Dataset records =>
┌────────
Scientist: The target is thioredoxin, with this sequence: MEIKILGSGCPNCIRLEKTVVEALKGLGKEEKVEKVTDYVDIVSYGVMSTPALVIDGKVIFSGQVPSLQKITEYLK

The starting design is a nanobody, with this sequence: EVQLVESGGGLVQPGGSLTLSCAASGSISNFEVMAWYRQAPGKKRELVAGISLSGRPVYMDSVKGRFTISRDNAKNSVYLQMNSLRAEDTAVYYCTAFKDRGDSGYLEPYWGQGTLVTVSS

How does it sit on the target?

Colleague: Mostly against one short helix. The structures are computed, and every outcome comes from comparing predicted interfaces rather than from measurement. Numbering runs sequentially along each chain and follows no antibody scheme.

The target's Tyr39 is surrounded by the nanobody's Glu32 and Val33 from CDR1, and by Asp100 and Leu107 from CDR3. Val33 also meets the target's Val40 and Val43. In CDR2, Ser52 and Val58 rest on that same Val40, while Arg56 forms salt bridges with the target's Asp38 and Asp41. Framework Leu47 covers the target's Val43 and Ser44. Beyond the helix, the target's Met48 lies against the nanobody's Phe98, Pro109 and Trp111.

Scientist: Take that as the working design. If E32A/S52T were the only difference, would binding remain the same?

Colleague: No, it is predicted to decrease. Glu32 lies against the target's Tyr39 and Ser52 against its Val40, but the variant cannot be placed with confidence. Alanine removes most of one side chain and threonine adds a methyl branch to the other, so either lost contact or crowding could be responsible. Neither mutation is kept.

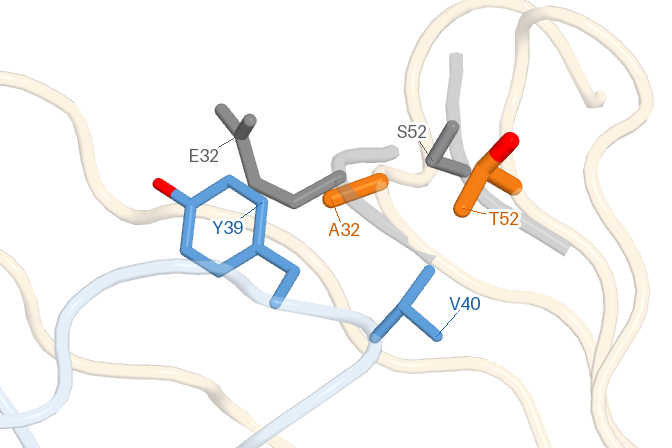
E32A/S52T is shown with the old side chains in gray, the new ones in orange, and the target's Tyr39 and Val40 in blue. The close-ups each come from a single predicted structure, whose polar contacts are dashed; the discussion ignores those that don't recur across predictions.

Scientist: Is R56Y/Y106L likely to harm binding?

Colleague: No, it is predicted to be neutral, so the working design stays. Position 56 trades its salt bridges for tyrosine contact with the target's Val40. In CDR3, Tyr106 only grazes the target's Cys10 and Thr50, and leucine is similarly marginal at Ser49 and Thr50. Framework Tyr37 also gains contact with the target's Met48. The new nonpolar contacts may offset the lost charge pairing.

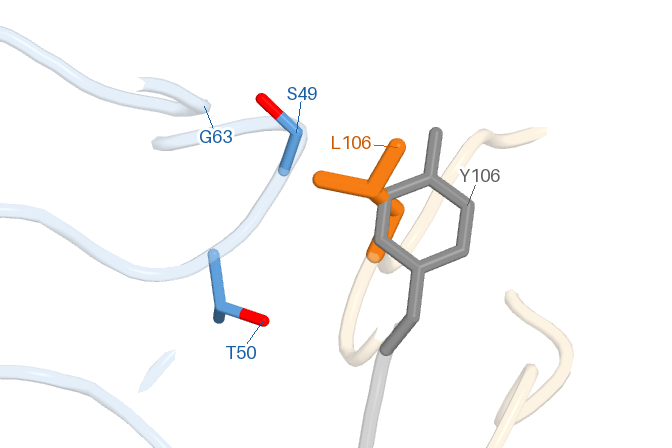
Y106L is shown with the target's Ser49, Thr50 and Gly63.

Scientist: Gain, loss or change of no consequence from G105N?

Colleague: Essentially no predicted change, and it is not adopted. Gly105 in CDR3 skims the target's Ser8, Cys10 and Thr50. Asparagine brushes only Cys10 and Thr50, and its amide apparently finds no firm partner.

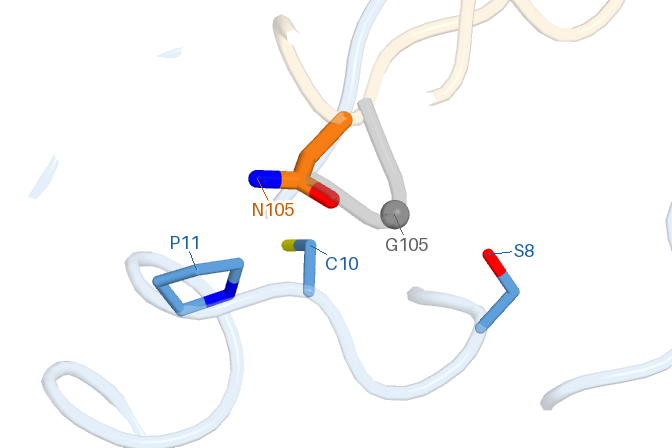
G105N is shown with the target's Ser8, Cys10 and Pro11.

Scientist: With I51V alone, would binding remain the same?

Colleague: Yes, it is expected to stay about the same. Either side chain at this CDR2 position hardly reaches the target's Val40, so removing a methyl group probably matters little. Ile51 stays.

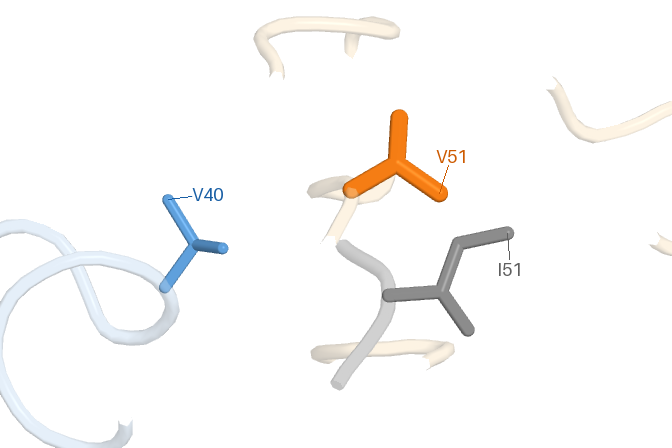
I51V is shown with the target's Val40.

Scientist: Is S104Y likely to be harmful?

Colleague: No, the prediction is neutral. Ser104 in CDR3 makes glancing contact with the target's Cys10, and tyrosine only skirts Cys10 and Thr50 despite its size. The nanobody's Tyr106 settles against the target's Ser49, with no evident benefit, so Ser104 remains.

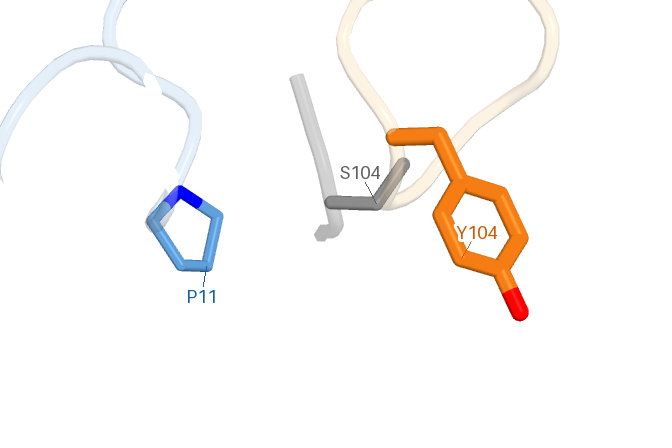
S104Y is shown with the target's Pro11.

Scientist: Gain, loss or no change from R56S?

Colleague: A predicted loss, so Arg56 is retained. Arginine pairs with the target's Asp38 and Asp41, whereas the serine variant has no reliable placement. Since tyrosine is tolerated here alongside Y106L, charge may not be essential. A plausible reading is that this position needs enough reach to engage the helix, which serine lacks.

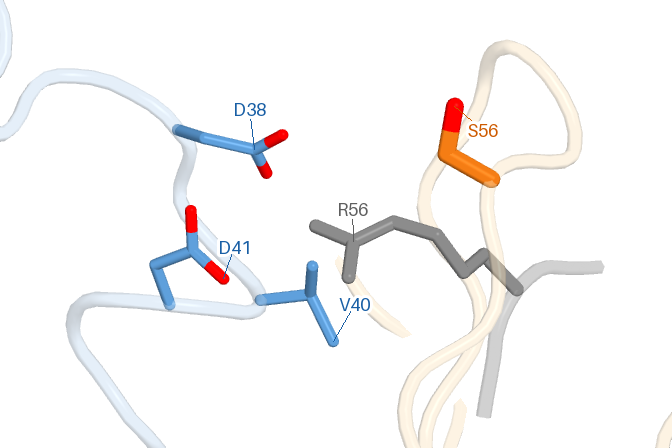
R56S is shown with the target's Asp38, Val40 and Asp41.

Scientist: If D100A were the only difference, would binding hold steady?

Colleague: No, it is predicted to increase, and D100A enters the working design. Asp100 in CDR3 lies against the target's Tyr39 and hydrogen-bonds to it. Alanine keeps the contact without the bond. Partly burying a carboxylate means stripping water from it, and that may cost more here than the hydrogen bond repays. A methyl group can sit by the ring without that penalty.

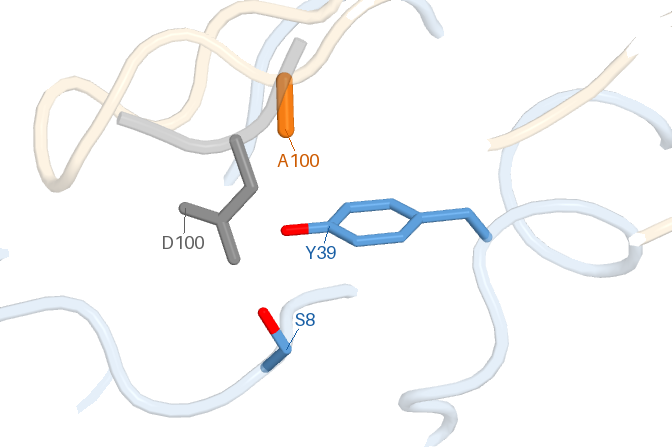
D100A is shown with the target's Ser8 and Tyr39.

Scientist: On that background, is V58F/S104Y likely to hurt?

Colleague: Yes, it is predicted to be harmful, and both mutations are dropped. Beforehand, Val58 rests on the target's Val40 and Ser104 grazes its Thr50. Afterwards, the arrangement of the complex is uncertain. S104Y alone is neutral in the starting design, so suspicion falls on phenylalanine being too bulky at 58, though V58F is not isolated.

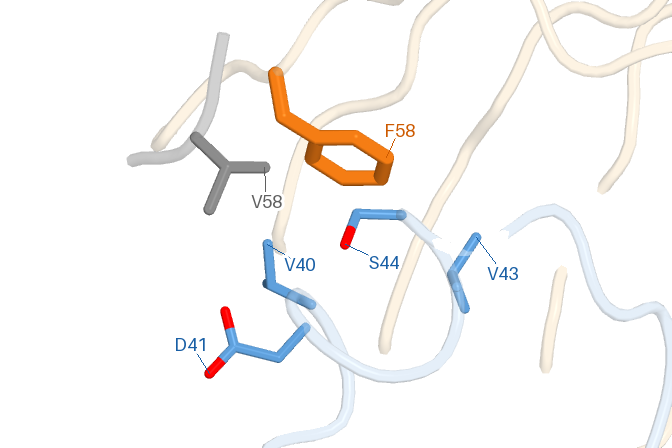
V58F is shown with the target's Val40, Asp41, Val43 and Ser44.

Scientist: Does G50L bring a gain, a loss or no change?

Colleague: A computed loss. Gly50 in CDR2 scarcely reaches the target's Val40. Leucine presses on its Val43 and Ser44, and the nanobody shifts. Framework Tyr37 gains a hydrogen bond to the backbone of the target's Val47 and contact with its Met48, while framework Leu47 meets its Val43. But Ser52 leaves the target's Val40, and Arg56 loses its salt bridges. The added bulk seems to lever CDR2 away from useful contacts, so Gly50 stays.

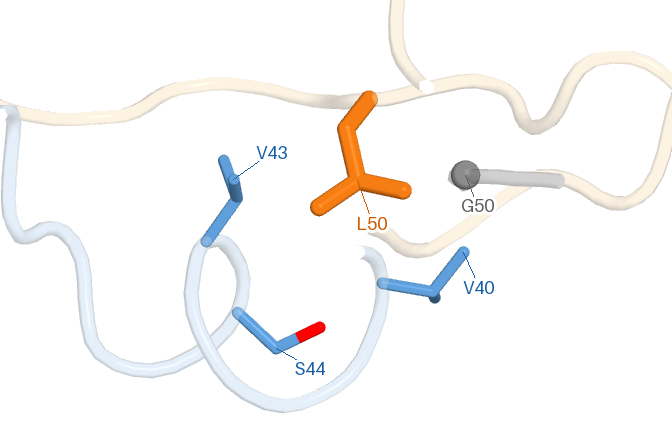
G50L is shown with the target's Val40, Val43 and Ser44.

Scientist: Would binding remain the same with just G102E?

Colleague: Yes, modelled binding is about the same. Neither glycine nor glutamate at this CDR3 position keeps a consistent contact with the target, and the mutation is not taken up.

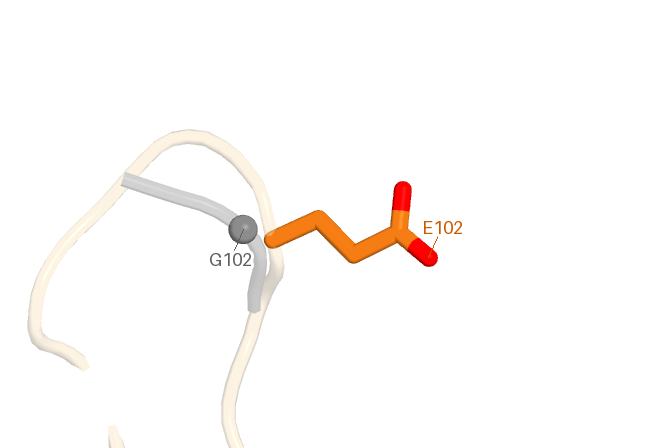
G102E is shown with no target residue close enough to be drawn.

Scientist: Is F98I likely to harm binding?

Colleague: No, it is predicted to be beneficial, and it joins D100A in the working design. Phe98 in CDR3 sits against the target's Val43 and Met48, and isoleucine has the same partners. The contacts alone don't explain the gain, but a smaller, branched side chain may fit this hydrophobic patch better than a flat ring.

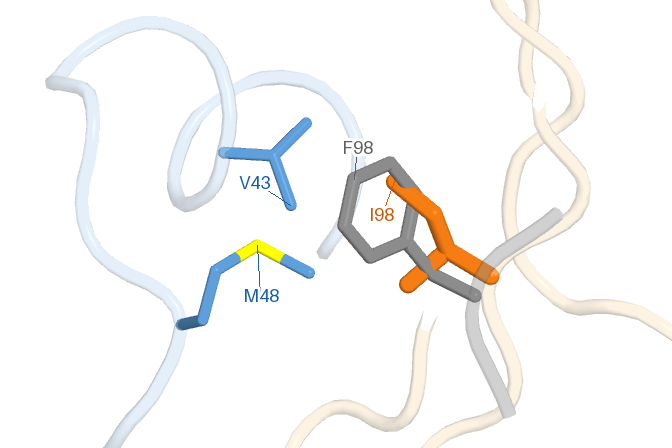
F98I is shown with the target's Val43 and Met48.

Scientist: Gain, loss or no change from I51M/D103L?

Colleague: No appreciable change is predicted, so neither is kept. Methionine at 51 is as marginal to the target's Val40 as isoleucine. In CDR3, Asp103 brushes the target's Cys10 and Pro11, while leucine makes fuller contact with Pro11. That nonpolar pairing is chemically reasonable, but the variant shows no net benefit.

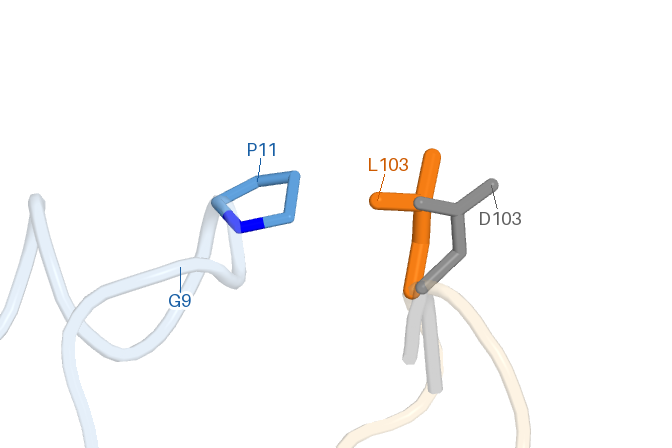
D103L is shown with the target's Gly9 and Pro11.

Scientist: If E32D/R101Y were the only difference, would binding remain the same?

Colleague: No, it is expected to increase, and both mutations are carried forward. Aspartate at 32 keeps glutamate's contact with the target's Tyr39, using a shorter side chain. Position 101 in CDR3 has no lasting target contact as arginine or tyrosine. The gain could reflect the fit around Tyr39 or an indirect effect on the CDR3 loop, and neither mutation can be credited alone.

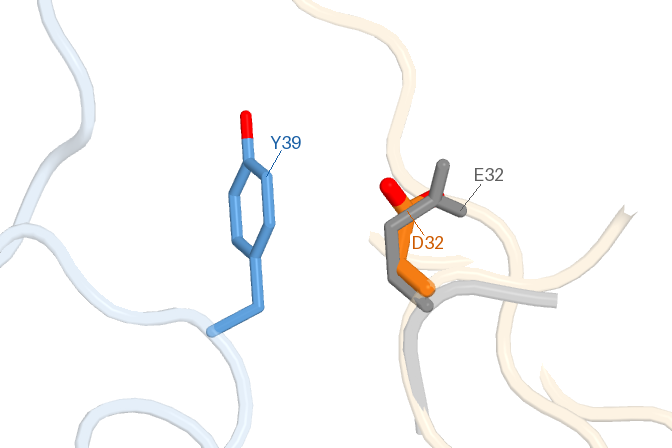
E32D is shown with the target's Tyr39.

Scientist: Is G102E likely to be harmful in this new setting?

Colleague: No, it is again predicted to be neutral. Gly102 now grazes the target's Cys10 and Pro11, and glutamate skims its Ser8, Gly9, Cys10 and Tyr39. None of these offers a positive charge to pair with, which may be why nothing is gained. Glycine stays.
└────────
┌────────
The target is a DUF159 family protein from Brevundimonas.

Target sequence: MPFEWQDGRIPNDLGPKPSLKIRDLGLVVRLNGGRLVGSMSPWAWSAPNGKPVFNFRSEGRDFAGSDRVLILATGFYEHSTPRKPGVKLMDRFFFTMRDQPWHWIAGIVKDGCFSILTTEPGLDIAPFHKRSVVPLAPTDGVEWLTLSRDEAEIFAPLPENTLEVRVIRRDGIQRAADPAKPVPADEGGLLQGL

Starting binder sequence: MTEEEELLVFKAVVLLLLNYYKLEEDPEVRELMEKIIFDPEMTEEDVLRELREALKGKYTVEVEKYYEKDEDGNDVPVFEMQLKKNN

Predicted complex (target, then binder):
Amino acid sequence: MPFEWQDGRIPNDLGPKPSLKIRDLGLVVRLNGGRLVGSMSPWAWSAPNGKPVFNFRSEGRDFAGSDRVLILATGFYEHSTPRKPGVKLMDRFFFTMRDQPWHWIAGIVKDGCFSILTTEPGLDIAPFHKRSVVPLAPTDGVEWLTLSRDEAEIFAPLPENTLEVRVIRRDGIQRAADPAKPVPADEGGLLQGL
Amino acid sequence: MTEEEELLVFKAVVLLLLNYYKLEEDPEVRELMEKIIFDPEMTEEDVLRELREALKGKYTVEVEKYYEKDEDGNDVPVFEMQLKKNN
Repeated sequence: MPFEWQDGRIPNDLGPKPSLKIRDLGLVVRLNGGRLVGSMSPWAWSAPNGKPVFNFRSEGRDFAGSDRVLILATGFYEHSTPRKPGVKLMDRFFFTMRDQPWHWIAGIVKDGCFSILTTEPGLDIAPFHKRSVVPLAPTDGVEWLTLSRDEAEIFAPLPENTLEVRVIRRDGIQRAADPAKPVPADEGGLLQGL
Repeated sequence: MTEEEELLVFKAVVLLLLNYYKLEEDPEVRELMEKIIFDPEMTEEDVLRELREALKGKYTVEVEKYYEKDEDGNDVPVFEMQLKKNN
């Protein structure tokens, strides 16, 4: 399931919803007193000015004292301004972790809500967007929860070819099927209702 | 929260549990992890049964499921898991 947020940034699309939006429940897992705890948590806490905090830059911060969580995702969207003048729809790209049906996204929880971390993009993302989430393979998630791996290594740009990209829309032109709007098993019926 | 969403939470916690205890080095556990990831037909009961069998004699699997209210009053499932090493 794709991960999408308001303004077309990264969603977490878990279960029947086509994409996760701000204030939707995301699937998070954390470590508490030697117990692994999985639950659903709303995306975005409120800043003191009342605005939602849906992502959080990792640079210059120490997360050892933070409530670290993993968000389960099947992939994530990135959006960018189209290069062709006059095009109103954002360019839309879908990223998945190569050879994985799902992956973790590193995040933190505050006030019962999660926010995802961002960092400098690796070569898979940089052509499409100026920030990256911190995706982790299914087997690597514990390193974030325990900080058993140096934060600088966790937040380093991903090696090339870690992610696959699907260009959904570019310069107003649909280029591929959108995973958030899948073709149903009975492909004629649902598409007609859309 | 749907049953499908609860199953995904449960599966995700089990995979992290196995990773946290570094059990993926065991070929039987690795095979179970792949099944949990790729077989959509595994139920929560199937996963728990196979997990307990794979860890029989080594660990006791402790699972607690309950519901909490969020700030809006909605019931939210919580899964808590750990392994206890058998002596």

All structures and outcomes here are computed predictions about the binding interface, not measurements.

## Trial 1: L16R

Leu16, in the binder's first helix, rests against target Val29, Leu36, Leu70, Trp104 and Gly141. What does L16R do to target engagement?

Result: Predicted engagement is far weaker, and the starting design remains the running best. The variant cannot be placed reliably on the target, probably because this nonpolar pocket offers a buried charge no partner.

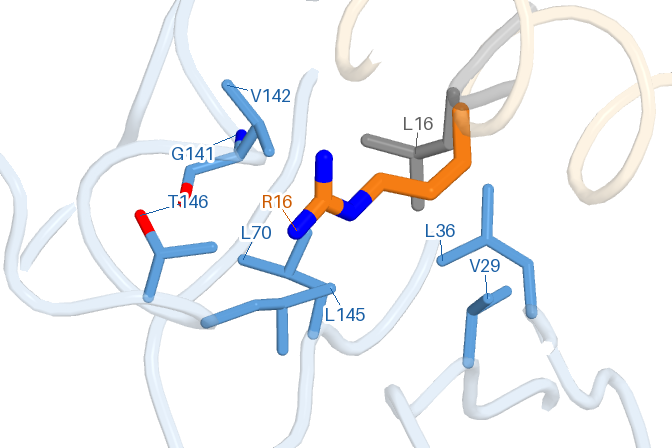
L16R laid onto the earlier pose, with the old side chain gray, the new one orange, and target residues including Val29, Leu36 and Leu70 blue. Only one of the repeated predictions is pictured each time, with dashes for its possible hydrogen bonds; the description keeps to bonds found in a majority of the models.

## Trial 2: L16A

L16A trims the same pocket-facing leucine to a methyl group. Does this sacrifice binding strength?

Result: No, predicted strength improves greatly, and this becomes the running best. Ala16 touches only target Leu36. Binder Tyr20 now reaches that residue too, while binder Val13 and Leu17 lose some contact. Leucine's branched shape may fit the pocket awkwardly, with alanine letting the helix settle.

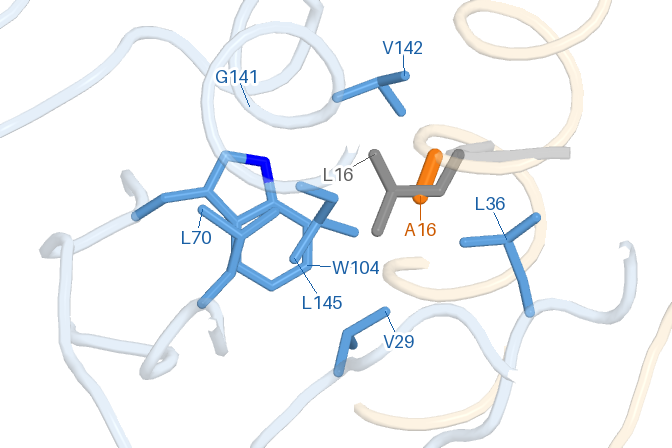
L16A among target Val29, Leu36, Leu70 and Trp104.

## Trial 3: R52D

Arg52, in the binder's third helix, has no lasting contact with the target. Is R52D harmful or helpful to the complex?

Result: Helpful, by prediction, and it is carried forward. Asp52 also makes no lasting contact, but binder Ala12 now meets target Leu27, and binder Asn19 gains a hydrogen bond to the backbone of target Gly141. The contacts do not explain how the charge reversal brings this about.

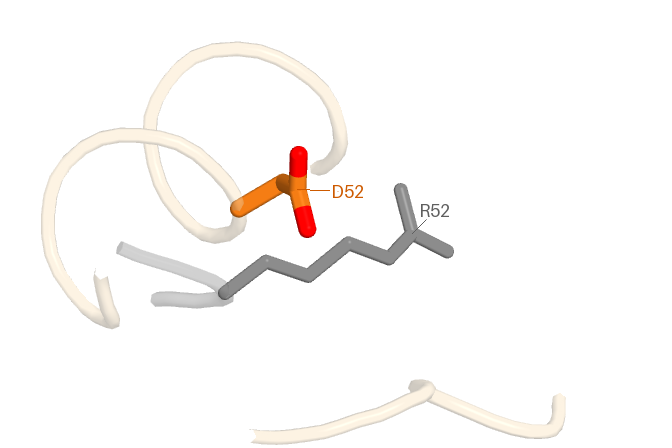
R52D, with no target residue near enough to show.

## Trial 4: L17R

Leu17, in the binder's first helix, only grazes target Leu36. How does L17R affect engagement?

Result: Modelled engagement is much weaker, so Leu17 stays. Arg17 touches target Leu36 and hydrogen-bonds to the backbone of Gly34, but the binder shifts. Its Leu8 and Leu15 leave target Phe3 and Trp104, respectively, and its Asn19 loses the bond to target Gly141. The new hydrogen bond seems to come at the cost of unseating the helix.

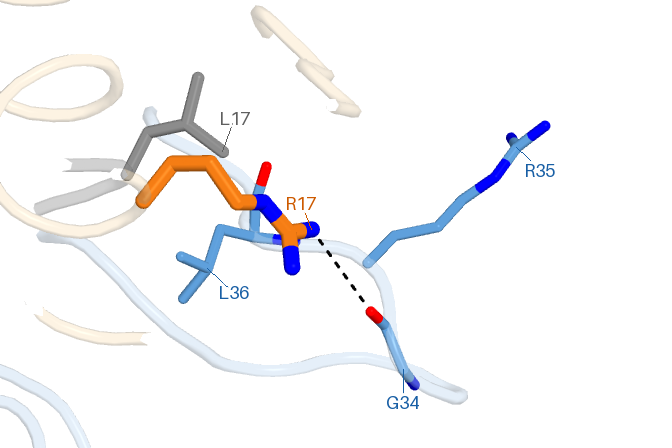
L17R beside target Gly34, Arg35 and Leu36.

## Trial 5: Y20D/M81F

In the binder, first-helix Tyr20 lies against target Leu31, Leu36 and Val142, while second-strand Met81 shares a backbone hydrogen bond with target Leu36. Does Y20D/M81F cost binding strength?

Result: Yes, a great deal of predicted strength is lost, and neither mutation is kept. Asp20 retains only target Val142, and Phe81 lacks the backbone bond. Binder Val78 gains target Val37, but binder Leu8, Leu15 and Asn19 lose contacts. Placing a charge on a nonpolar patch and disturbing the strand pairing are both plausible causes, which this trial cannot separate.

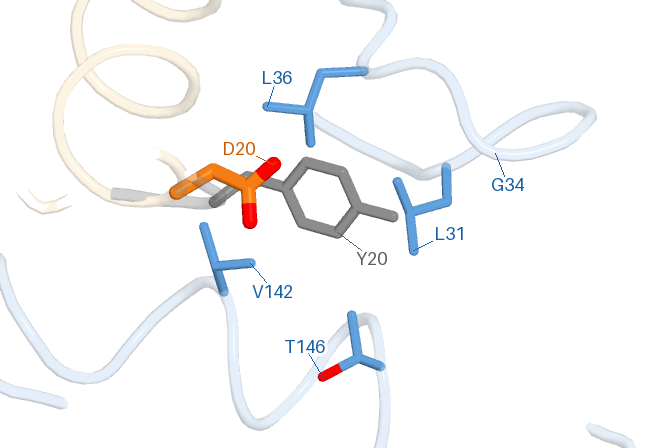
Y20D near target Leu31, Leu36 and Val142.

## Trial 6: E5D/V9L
└────────
Gather and copy every line of the data in which the string "lacks" is found.

Colleague: A predicted loss, so Arg56 is retained. Arginine pairs with the target's Asp38 and Asp41, whereas the serine variant has no reliable placement. Since tyrosine is tolerated here alongside Y106L, charge may not be essential. A plausible reading is that this position needs enough reach to engage the helix, which serine lacks.
Result: Yes, a great deal of predicted strength is lost, and neither mutation is kept. Asp20 retains only target Val142, and Phe81 lacks the backbone bond. Binder Val78 gains target Val37, but binder Leu8, Leu15 and Asn19 lose contacts. Placing a charge on a nonpolar patch and disturbing the strand pairing are both plausible causes, which this trial cannot separate.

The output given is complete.